Dieser Nikolai Karlowitsch Medtner war sicher nicht Everybody‘s Darling! Er bezeichnete sich selbst als "Schüler Beethovens" und warnte in seiner Polemik "Muse und Mode" vor den giftigen Gasen der Avantgarde-Musik, die wie kreischendes Hahnengeschrei klänge. Das musikalische Gehör solle gerettet werden, bevor es zu spät sei! Er argumentierte gegen eine musikalische Erziehung für die breite Öffentlichkeit, denn davon könne diese ja gar nicht profitieren! Sie klingen ganz schön arrogant, die Worte Medtners, anders seine Musik.

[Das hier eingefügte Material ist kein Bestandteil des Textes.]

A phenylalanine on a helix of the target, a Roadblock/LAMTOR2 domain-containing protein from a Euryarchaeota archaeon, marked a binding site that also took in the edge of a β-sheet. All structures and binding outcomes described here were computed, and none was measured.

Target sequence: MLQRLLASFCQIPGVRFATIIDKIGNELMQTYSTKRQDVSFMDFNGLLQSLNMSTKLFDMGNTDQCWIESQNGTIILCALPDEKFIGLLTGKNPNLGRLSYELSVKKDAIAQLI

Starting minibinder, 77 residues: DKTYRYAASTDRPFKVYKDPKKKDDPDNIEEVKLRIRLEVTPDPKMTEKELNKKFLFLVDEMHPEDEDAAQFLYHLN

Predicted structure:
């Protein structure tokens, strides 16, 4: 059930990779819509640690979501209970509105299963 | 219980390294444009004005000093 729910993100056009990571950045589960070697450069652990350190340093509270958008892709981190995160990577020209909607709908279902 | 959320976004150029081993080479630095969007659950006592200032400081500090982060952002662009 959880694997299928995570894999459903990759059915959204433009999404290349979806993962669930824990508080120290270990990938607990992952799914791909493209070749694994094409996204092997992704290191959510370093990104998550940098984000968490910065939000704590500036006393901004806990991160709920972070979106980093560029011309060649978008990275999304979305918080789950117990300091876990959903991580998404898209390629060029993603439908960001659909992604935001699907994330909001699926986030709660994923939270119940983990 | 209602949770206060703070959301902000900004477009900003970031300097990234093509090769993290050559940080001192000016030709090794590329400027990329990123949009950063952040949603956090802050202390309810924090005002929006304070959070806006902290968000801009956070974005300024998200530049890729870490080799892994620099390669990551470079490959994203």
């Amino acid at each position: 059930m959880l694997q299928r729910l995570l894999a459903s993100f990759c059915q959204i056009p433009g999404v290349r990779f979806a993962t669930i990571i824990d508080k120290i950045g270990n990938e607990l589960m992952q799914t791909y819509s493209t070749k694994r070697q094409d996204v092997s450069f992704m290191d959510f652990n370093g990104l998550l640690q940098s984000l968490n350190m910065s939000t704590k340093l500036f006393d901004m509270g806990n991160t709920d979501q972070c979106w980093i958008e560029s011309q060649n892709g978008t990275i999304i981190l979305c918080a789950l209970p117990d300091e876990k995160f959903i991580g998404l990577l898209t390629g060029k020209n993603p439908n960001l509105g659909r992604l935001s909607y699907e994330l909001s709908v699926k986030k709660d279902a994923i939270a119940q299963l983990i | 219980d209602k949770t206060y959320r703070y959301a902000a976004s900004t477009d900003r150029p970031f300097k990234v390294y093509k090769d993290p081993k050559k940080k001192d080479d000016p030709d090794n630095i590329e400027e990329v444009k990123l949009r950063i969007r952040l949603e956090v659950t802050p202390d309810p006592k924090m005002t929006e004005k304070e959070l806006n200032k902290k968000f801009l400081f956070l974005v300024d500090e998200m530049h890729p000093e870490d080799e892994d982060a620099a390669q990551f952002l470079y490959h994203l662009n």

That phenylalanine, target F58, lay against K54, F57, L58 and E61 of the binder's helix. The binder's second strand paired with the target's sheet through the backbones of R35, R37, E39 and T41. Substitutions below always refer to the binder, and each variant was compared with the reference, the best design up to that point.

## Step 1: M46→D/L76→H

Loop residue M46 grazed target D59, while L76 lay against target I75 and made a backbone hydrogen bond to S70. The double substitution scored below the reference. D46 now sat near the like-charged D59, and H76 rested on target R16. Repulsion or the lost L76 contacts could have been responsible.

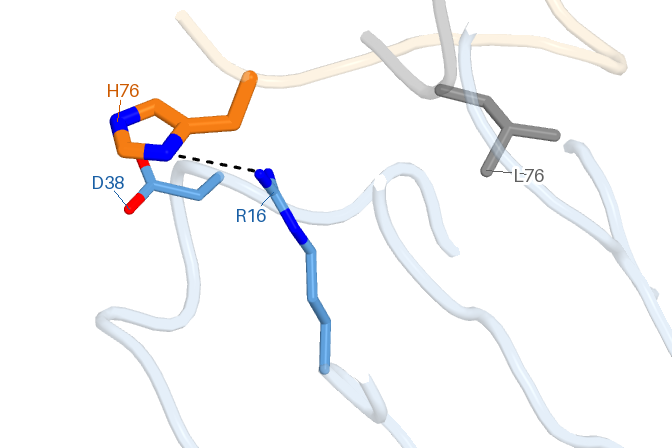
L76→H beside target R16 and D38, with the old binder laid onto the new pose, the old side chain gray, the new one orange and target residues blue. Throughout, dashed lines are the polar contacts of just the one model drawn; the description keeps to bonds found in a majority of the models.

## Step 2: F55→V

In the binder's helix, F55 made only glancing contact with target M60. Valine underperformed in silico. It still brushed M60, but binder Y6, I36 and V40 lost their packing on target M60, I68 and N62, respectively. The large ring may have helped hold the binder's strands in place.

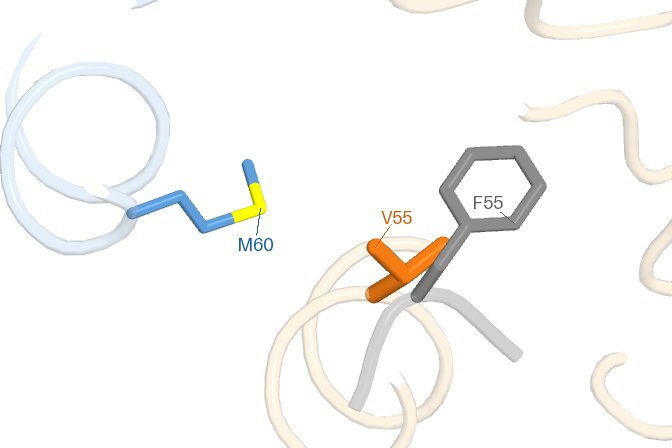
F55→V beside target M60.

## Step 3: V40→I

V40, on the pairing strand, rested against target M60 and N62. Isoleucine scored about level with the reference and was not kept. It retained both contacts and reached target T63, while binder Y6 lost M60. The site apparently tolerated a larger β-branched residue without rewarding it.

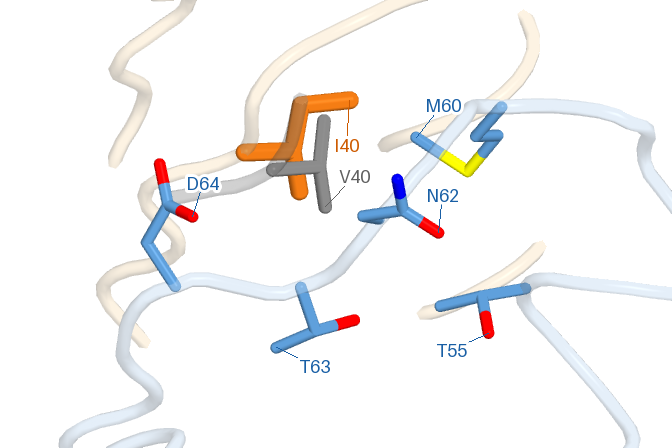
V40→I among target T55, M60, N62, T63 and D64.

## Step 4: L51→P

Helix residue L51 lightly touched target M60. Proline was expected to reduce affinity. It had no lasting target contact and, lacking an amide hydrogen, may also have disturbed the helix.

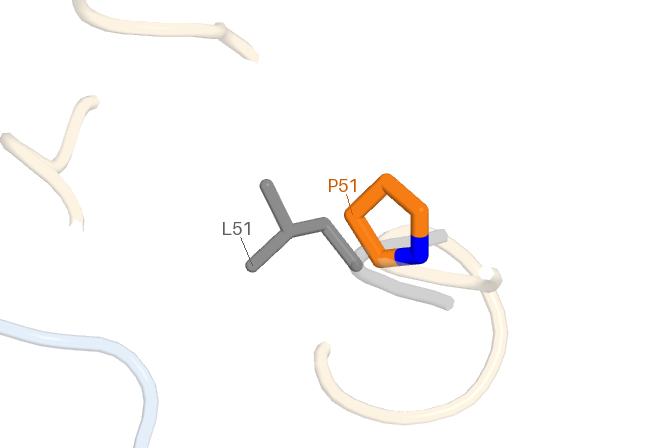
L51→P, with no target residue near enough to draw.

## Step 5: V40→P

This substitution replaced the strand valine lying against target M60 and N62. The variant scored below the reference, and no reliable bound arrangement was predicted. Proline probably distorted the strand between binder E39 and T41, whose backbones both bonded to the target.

Im Gegensatz zu Herrn Medtner bin ich der Meinung, daß sowohl eine gewisse soziale (nicht wahr, Herr Medtner!), als auch eine musikalische Erziehung für die breite (und auch für die schmale) Öffentlichkeit außerordentlich bedeutsam sind! Und genau deshalb möchte ich, daß Sie sich diese Piano-Raritäten einmal anhören. Die "Forgotten Melodies", es sind derer fünf und auch die unvergeßensten und bekanntesten Melodien Medtners, wurden nun in den Reigen der Piano-Raritäten (eine Serie von Crystal-Classics im Vertrieb von Q-rious) aufgenommen. Doch nicht nur diese, sondern ebenso seine acht Stimmungsbilder op.1, die er bereits im Alter von 18 Jahren komponierte, und die Sonatentriade präsentiert uns die Pianistin Ekaterina Derzhavina auf dieser CD.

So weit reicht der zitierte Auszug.